[Saved data entries]
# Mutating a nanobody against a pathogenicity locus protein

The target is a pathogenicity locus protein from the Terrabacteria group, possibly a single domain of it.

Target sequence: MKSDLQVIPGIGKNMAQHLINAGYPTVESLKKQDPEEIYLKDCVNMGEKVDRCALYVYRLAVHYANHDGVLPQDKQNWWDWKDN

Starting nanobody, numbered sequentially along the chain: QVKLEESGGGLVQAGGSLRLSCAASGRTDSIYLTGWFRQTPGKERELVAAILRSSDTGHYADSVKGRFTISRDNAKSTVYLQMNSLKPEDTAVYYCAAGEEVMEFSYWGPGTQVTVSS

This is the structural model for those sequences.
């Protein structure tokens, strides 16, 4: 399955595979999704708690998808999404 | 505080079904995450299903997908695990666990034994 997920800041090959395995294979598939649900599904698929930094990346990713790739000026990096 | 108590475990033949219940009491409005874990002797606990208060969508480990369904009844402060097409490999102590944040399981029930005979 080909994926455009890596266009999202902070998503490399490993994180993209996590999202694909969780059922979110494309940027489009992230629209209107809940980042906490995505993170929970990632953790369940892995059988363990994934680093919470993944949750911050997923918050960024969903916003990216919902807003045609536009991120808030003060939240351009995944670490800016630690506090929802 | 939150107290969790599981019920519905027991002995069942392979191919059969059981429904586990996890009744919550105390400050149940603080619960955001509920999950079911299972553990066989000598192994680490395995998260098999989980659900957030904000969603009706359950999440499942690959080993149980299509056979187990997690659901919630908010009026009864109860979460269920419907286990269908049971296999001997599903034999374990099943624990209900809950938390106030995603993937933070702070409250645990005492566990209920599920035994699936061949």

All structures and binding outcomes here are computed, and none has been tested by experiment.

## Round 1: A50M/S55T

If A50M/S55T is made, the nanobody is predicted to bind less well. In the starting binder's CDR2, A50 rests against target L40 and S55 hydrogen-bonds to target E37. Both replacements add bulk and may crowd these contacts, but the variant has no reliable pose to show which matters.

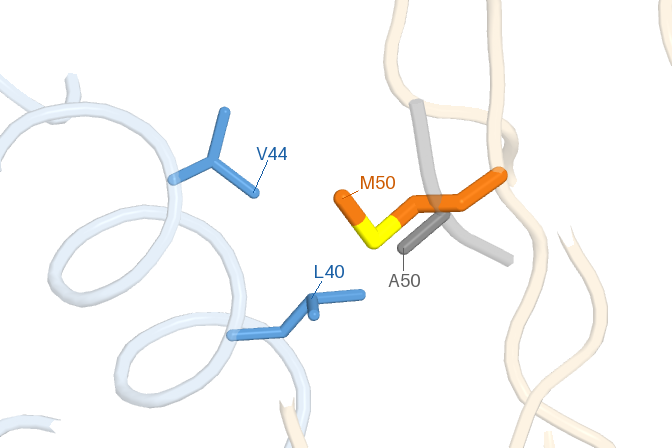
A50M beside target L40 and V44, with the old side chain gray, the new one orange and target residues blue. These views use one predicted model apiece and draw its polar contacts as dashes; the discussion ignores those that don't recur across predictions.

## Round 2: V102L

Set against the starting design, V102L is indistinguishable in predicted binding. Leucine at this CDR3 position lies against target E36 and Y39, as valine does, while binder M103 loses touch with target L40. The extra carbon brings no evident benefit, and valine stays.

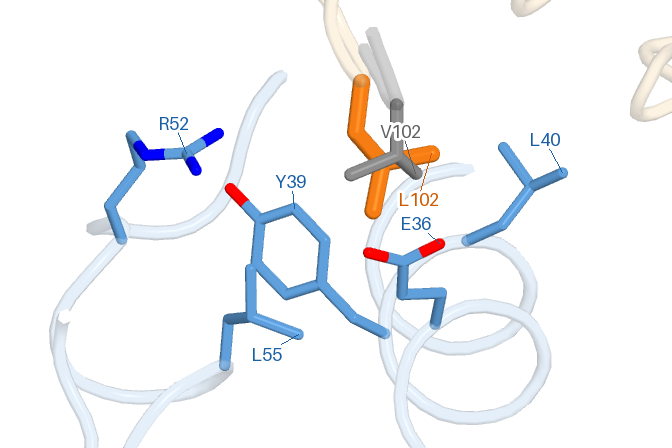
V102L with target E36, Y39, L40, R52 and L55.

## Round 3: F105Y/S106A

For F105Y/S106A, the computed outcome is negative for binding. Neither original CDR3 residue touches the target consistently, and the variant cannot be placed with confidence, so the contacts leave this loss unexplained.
---
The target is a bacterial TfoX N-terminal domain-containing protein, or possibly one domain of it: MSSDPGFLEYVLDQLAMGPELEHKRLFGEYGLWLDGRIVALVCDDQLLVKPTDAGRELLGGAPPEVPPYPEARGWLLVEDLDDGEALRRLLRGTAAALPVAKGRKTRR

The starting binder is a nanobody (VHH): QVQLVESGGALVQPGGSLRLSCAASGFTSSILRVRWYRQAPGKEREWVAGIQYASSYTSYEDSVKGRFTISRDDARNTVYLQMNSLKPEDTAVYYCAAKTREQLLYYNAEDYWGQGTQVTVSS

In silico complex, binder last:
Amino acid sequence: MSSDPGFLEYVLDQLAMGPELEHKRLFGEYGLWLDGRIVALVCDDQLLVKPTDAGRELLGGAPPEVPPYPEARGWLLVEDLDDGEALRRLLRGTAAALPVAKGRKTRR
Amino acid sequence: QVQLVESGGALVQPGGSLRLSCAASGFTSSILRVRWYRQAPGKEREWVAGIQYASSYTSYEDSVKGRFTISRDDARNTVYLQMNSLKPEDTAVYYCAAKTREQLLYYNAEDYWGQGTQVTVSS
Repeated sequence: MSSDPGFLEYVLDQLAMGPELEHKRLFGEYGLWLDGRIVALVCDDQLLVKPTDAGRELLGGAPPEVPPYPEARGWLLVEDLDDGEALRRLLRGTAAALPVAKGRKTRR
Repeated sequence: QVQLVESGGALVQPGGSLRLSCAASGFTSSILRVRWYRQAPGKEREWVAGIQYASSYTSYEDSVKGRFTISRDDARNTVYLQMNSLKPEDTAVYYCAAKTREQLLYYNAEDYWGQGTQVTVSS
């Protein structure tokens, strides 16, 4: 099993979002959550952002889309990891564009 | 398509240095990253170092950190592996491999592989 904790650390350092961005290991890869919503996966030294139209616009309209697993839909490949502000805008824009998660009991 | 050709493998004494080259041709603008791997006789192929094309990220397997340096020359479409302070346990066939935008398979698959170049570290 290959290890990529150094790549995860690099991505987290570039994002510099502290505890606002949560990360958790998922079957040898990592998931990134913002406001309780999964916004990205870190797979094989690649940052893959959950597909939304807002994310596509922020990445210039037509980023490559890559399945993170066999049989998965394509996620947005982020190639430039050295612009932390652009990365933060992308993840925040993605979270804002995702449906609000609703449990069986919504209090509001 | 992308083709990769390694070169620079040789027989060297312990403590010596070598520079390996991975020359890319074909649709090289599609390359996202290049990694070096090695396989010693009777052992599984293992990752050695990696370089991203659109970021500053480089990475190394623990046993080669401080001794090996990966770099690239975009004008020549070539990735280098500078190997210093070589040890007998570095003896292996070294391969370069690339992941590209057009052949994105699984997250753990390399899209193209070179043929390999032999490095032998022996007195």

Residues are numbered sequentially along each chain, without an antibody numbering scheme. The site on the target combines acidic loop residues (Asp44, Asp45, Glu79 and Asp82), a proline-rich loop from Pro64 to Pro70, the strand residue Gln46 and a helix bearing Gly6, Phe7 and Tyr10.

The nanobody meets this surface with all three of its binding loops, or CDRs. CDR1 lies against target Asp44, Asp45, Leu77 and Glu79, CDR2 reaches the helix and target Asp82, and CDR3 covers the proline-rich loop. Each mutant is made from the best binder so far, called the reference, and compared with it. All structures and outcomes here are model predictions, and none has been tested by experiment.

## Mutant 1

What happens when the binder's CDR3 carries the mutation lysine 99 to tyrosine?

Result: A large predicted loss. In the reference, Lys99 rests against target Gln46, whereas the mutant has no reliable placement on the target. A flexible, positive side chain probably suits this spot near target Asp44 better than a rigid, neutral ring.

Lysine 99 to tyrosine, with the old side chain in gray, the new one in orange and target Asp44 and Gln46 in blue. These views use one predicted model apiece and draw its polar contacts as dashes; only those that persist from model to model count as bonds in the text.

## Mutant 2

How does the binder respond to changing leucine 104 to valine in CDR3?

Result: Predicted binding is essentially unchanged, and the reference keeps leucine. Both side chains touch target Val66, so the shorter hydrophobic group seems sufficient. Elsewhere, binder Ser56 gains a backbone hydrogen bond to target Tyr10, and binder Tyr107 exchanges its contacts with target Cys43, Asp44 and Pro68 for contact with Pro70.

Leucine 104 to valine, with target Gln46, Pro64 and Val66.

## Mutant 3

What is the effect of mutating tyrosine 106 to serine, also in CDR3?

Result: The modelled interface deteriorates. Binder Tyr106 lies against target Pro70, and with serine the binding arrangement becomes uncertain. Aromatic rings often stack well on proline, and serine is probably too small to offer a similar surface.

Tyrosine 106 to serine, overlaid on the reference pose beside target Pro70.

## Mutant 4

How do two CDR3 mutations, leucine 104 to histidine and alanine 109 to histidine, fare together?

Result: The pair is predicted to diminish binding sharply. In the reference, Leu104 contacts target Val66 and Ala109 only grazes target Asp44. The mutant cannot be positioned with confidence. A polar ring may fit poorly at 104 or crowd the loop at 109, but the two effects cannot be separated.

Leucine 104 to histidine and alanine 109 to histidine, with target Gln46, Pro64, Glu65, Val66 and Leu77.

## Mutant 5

__Description of the task__.
Would you print exactly, and only, the lines of the data above from the line with "## Mutant 1" through the line with "Result: A large", inclusive?

__The completed task__.
## Mutant 1

What happens when the binder's CDR3 carries the mutation lysine 99 to tyrosine?

Result: A large predicted loss. In the reference, Lys99 rests against target Gln46, whereas the mutant has no reliable placement on the target. A flexible, positive side chain probably suits this spot near target Asp44 better than a rigid, neutral ring.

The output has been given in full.